Bifurcation and Chaos in an Apparent-Type Gyrostat Satellite

Attitude dynamics of an asymmetrical apparent gyrostat satellite has been considered. Hamiltonian approach and Routhian are used to prove that the dynamics of the system consists of two separate parts, an integrable and a non-integrable. The integrable part shows torque free motion of gyrostat, while the non-integrable part shows the effect of rotation about the earth and asphericity of the satellites inertia ellipsoid. Using these results, theoretically when the non-integrable part is eliminated, we are able to design a satellite with exactly regular motion.
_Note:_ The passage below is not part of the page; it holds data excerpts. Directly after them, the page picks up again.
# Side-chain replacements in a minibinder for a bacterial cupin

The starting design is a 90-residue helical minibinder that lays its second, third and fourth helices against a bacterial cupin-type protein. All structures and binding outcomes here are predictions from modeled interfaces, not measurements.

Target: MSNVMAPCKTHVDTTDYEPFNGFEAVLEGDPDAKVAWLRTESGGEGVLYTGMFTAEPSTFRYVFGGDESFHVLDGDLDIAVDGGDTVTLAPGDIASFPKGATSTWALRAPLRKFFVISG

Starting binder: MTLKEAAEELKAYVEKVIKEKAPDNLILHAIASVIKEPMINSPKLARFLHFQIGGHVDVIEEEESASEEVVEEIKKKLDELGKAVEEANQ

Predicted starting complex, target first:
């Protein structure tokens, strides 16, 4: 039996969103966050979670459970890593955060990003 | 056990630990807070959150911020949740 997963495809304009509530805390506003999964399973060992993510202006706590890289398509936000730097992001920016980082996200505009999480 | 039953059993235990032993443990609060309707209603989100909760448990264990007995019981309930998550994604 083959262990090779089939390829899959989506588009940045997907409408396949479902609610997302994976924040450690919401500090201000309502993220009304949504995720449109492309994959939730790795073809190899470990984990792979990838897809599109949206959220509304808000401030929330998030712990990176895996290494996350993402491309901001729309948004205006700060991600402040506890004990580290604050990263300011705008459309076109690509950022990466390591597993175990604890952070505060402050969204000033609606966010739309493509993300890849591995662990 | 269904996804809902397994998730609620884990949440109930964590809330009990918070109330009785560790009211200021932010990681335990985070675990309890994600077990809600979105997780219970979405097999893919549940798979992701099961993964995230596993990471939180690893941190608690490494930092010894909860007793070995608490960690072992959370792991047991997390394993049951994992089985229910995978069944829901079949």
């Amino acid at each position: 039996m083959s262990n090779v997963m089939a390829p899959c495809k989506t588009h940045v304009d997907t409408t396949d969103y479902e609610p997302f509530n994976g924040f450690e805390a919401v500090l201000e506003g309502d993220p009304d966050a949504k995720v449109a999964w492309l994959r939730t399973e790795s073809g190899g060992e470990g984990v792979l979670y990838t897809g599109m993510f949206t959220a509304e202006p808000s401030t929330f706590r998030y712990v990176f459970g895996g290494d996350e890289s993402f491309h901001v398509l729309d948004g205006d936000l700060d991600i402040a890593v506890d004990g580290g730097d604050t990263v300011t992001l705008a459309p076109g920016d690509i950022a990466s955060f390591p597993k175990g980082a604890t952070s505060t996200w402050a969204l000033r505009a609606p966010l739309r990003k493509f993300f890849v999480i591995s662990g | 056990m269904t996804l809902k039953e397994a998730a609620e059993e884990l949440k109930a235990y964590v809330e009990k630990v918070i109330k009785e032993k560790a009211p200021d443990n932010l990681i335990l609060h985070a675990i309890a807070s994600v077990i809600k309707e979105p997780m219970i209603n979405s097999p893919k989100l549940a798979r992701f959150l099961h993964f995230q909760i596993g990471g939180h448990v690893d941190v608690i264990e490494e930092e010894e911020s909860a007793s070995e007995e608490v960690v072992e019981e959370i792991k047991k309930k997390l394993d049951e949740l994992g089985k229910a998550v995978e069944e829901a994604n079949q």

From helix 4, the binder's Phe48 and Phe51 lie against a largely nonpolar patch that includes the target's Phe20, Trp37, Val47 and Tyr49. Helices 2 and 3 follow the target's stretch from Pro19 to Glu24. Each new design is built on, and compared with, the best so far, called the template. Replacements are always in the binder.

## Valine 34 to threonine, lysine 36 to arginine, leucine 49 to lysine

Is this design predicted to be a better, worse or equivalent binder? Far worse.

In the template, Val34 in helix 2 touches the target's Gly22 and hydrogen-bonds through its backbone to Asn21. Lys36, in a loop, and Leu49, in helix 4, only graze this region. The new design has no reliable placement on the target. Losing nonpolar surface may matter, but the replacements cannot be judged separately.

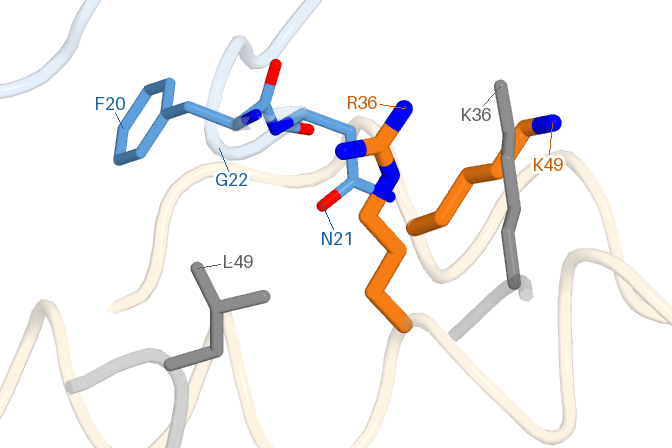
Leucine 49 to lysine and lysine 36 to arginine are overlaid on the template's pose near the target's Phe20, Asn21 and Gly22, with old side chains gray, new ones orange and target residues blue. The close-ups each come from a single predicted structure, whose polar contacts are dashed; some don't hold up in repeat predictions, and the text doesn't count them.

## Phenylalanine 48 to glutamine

But from the engineering point of view the remaining errors of manufacturing process of the mechanical parts cause that the non-integrable part can not be eliminated, completely. So this case can not be achieved practically. Using Serret–Andoyer canonical variable the Hamiltonian transformed to a more appropriate form. In this new form the effect of the gravity, asphericity, rotational motion and spin of the rotor are explicitly distinguished. The results lead us to another way of control of chaos. To suppress the chaotic zones in the phase space, higher rotational kinetic energy can be used. Increasing the parameter related to the spin of the rotor causes the systems phase space to pass through a heteroclinic bifurcation process and for the sufficiently large magnitude of the parameter the heteroclinic structure can be eliminated. Local bifurcation of the phase space of the integrable part and global heteroclinic bifurcation of whole systems phase space are presented. The results are examined by the second order Poincaré surface of section method as a qualitative, and the Lyapunov characteristic exponents as a quantitative criterion.